In which I admit my cowardice

It’s become ‘too hard’ under certain circumstances to keep carving out the time for my writing. I cannot be expected to have the time or the energy or the imagination to keep it up when I’ve got 50 other things breathing down my grill. Writing is kind of a luxary for me.

See how easily it slips from the fingers?

It’s a lie. A silky, common, and socially expected lie.

When writing doesn’t just flow, when it’s an effort– when I am between workable ideas and buried in the same few paragraphs (ones that seem good, but that don’t know what they’re doing), or when I have just come off of 8+ hours of fixing other peoples’ stupidity and am just so bone and soul tired…

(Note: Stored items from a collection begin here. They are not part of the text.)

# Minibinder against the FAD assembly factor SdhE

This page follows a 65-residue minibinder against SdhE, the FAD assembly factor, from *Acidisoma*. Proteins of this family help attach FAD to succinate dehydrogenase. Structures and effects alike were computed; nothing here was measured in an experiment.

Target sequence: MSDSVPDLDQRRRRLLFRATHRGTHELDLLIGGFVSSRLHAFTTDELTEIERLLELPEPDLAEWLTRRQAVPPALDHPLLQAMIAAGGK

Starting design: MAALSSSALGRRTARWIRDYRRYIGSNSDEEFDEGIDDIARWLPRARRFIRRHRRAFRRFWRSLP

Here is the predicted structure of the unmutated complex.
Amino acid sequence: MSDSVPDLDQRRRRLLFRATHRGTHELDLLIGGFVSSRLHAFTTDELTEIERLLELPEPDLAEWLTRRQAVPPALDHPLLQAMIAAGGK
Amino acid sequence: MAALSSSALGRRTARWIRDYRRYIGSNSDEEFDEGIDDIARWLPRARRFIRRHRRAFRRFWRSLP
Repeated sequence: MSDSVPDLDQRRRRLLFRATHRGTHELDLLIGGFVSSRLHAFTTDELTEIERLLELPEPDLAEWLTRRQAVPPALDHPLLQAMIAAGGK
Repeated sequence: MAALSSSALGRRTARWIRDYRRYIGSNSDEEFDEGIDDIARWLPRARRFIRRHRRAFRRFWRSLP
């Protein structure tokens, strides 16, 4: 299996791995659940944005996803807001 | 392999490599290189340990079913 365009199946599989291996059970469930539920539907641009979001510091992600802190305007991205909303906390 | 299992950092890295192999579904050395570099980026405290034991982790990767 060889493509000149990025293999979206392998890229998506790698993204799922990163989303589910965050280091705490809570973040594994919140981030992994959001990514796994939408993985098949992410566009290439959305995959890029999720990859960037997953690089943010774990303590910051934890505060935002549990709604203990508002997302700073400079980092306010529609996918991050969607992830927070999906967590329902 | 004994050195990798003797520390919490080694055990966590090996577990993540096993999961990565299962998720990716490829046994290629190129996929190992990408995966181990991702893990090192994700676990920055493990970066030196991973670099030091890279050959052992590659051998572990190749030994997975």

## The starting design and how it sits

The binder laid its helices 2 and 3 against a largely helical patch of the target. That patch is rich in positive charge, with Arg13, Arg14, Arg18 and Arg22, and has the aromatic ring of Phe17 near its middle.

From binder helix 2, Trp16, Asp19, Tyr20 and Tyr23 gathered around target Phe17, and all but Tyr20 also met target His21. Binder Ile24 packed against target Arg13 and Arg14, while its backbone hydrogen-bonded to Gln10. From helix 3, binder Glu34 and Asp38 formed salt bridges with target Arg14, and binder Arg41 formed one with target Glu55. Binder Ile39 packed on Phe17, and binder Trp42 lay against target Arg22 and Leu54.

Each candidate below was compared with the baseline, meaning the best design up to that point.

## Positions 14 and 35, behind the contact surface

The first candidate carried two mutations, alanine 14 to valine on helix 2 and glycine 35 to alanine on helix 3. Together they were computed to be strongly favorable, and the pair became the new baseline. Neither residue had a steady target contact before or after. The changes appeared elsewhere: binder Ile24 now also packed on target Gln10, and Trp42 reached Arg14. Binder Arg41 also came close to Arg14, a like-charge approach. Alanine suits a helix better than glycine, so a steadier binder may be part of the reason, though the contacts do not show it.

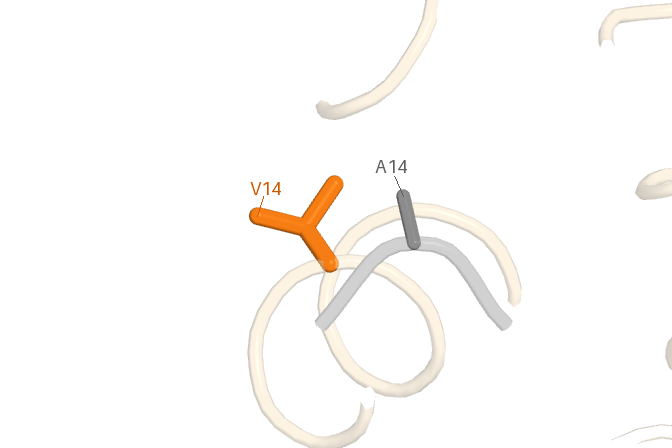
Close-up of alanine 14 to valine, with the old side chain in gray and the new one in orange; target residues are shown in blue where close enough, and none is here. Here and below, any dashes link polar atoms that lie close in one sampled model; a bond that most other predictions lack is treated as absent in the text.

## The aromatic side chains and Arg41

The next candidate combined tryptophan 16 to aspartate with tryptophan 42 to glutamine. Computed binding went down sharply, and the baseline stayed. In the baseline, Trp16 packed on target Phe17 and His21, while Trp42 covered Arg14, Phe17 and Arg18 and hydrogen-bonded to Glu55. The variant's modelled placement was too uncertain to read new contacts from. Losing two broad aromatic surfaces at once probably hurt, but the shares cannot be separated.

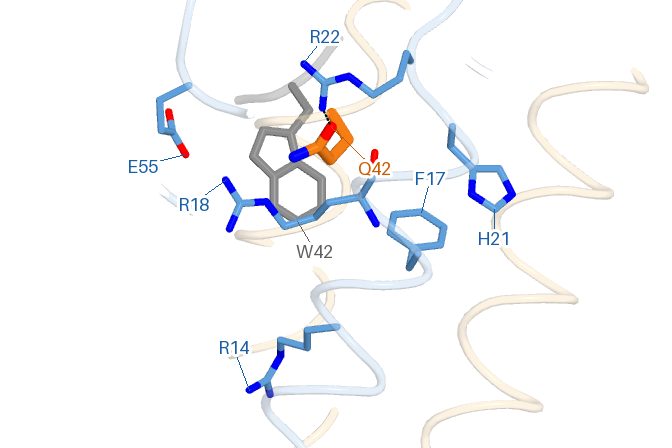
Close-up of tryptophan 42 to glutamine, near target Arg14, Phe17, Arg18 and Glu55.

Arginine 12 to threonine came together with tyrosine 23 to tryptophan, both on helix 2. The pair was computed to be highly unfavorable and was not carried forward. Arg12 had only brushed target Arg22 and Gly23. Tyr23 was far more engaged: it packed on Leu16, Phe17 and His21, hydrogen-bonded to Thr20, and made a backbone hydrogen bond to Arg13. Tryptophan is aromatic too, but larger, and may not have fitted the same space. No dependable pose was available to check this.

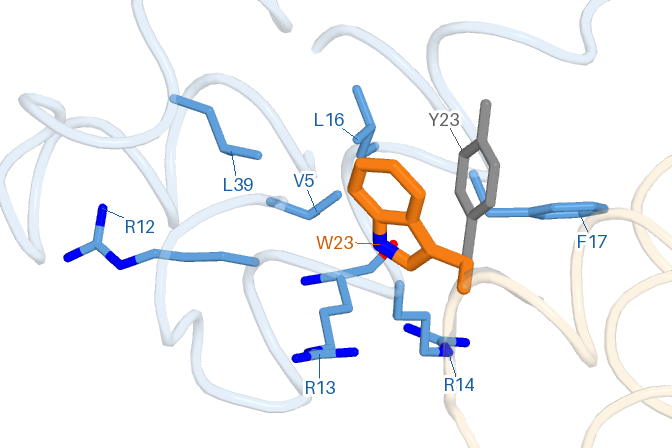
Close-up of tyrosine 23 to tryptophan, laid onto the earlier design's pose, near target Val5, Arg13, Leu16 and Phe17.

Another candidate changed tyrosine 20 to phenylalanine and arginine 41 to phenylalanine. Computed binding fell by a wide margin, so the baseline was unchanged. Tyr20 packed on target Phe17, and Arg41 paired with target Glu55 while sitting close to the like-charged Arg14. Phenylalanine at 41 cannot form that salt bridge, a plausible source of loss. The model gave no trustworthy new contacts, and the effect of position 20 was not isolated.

Oh but it’s just this story. It has to be unworkable and it’s taken me 18 months to see that. Christ, if I’d only gone to school I would have noticed much sooner…

I try and wait for the weekends, hoping that not having the alarm and the office will magically open up some space in my head. Full-fledged stories will drip freely out! It’ll be amazing!!one!eleven!!! Who cares that I have chores! It will all just magically happen…

These are all lies that I tell myself.  My wrongheadedness has gone so full circle that I don’t even need to look for excuses anymore. These are so well-crafted and cyclical that they just spring up, unbidden, even when I don’t particularly need them to. They just fly out of me and circle around as inevitable and heavy as the wafts of the garbage barges at Ashland & Clyborn.

Here is the simple truth:

I don’t always have the courage to write. To try. To just keep plugging away at the blank page without thinking forward. Overthinking.

It’s a lot like my EMDR therapy. Even though its allowing me to do things I thought were impossible, I dread it. Sometimes even while I’m doing it. But I feel great rewards, just like writing. In fact, EMR is a kind of neurological writing. Rewriting, to be precise. I have the freedom to rewrite the past in my brain. I also have the freedom to rewrite the future, the possible, the almost not real on the page.

I am thankful for both, but I have a lot of trouble wielding these pens. I want to go all Johnny Wu style all over the place, but I need to make myself brave enough. I am hoping for courage.

~ by weltschmerz on April 26, 2009.

4 Responses to “In which I admit my cowardice”

  1. Writing is HARD. It’s OK to have trouble sometimes.

  2. Even if ’sometimes’ is more like ‘most of the time?’

  3. Yes.

  4. “bone and soul tired” is one of the most beautiful fragments I’ve ever read. In fact it makes me realise you like using bones as imagery in your writing. I still have in my head parts of a poem you gave me where you told me ‘your home is your bones’. You never know what someone might get from your writing.

    You criticise your writing in every particular, but a reader may be uplifted by a random piece or the whole. Frankly, it is not for you to judge the quality of your own work. Your craft yes, but your work no. Feel me?